近年、日本では「プロ経営者」という言葉がもてはやされています。大企業の経営を任され、企業改革を進めた人物は、しばしばその代表格として紹介されます。たしかに株主や市場の期待に応え、業績を立て直した手腕は評価に値します。しかし私は、その姿を見て「プロ経営者」というよりも「プロサラリーマン」と呼ぶ方がしっくりくると感じています。経営を委託されているようでも、株価を上げることを優先順位とされるアメリカのCxOと呼ばれる経営者とも違います。

なぜなら、その人の歩んできた道は、一貫してサラリーマンとしての成功の軌跡だからです。与えられた枠組みの中で成果をあげ、組織を率いて成果を出す。確かに難しい仕事ですが、そこには「ゼロから会社を立ち上げ、存続させる」という経験は含まれていません。

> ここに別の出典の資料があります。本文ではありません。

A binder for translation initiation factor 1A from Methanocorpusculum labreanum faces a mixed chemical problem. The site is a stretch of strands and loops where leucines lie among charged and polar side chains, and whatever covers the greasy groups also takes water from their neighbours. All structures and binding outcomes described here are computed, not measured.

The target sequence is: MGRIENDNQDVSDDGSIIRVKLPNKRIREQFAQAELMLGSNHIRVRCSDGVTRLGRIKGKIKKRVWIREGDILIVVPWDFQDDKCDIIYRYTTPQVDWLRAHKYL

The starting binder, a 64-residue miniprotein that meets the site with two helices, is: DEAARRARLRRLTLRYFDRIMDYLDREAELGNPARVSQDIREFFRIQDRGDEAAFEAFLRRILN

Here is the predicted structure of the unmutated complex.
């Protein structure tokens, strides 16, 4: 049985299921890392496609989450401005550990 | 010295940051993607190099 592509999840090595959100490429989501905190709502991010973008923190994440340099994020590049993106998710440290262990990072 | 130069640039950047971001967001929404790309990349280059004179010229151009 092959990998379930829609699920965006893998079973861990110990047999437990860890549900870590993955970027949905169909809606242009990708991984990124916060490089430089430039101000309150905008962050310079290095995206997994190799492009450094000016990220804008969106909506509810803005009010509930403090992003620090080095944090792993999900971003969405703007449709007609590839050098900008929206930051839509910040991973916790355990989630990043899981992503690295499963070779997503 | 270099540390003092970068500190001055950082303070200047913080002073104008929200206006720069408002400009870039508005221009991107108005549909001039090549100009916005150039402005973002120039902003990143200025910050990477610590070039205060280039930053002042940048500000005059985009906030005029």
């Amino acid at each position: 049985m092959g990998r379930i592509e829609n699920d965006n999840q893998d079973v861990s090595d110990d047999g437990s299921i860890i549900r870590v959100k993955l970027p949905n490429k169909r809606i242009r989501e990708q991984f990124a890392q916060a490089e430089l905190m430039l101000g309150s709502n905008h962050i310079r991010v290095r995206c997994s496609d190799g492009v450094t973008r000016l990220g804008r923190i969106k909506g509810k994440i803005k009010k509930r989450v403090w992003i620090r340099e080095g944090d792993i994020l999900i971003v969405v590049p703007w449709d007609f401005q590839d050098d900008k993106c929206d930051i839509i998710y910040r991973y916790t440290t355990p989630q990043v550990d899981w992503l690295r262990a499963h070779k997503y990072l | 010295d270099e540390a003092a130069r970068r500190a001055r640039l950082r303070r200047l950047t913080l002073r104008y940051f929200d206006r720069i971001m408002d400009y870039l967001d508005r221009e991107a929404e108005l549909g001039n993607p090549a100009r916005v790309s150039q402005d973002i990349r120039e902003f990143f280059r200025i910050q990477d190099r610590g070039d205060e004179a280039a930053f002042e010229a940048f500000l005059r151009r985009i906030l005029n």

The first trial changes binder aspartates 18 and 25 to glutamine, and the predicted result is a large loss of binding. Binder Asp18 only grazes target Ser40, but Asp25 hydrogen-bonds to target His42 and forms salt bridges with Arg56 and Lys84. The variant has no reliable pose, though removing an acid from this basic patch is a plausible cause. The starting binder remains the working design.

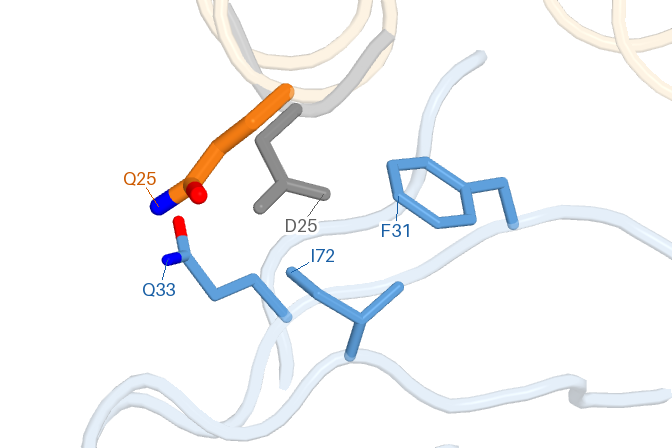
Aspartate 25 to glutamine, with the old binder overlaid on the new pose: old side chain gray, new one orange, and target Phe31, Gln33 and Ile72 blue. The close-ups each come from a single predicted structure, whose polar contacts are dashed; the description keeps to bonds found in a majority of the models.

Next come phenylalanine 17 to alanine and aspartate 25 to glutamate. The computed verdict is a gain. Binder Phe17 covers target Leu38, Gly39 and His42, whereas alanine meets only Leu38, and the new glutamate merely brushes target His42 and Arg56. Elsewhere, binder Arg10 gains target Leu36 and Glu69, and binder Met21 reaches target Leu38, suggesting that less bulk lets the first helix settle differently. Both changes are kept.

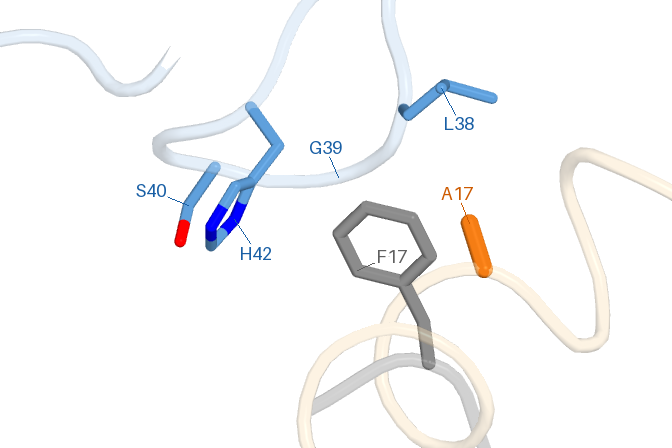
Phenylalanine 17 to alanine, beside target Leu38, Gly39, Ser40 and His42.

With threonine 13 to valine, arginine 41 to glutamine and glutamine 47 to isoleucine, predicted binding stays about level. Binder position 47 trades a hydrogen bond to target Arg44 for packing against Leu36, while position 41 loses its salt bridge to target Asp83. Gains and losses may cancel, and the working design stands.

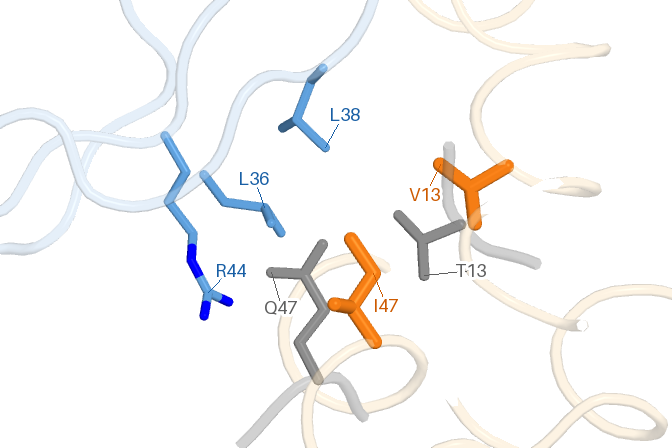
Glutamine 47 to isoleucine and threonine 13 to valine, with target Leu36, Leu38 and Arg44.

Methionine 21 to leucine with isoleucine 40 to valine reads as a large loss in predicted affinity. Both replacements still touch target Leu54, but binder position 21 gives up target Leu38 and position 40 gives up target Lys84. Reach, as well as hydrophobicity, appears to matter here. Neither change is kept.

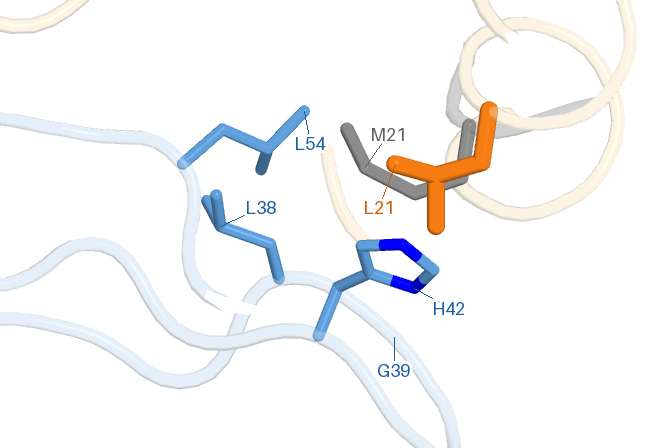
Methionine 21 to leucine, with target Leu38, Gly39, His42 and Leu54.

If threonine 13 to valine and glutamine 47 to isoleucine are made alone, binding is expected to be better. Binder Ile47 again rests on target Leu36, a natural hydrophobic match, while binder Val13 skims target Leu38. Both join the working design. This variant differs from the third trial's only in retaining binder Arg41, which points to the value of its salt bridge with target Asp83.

トヨタやホンダの創業者とは異なります。

私は二十年、自ら起業した会社の経営を続けてきました。いつまでたっても零細企業です。経営者とは言えないレベルです。だが、自分の会社を存続させることは容易ではありません。単に売上を伸ばすだけでなく、会社のビジョンを明確に描き、そのビジョンを共有できる人材を集め、独自の企業文化を育てなければならないからです。サラリーマン経営者と起業家の違いは、まさにこの「文化を育てる」経験にあると思います。

プロサラリーマンは既存の仕組みをうまく操る達人です。一方、起業家は仕組みそのものをゼロから創り、価値観を共有する土台を築かなければなりません。両者はどちらも社会に必要ですが、その重みや意味は本質的に異なります。政府や教育の目標として「起業家の育成」がスローガンのように掲げられていますが、起業の現実を理解していないのであれば、どれほど立派な言葉を並べても実際には機能しません。ここに私は大きな隔たりを感じます。

日本社会が「プロサラリーマン」を英雄視するあまり、起業家の営みを軽視してはいけないと思います。組織文化を生み出すこと、ビジョンを社会に問うこと。そうした営みこそが、社会に新しい息吹を与えるのです。

20年たっても我が社は全く拡大していません。奇跡的に倒産していない、というのが唯一の実績です。でもまあ、20年もやっていれば“我が社っぽさ”みたいな文化は出てきました。あとは、これを伝承できるかどうか ― そこが一番の山場です。

自民党の総裁選が10月4日に投開票されるようです。

制度や慣習の枠に収まる「安定的な運営」しかできない政治家ばかりだと、日本のような停滞国家は抜本的に変わりません。政治家もまた、修羅場を経験し、既成概念を打破する挑戦が必要だということです。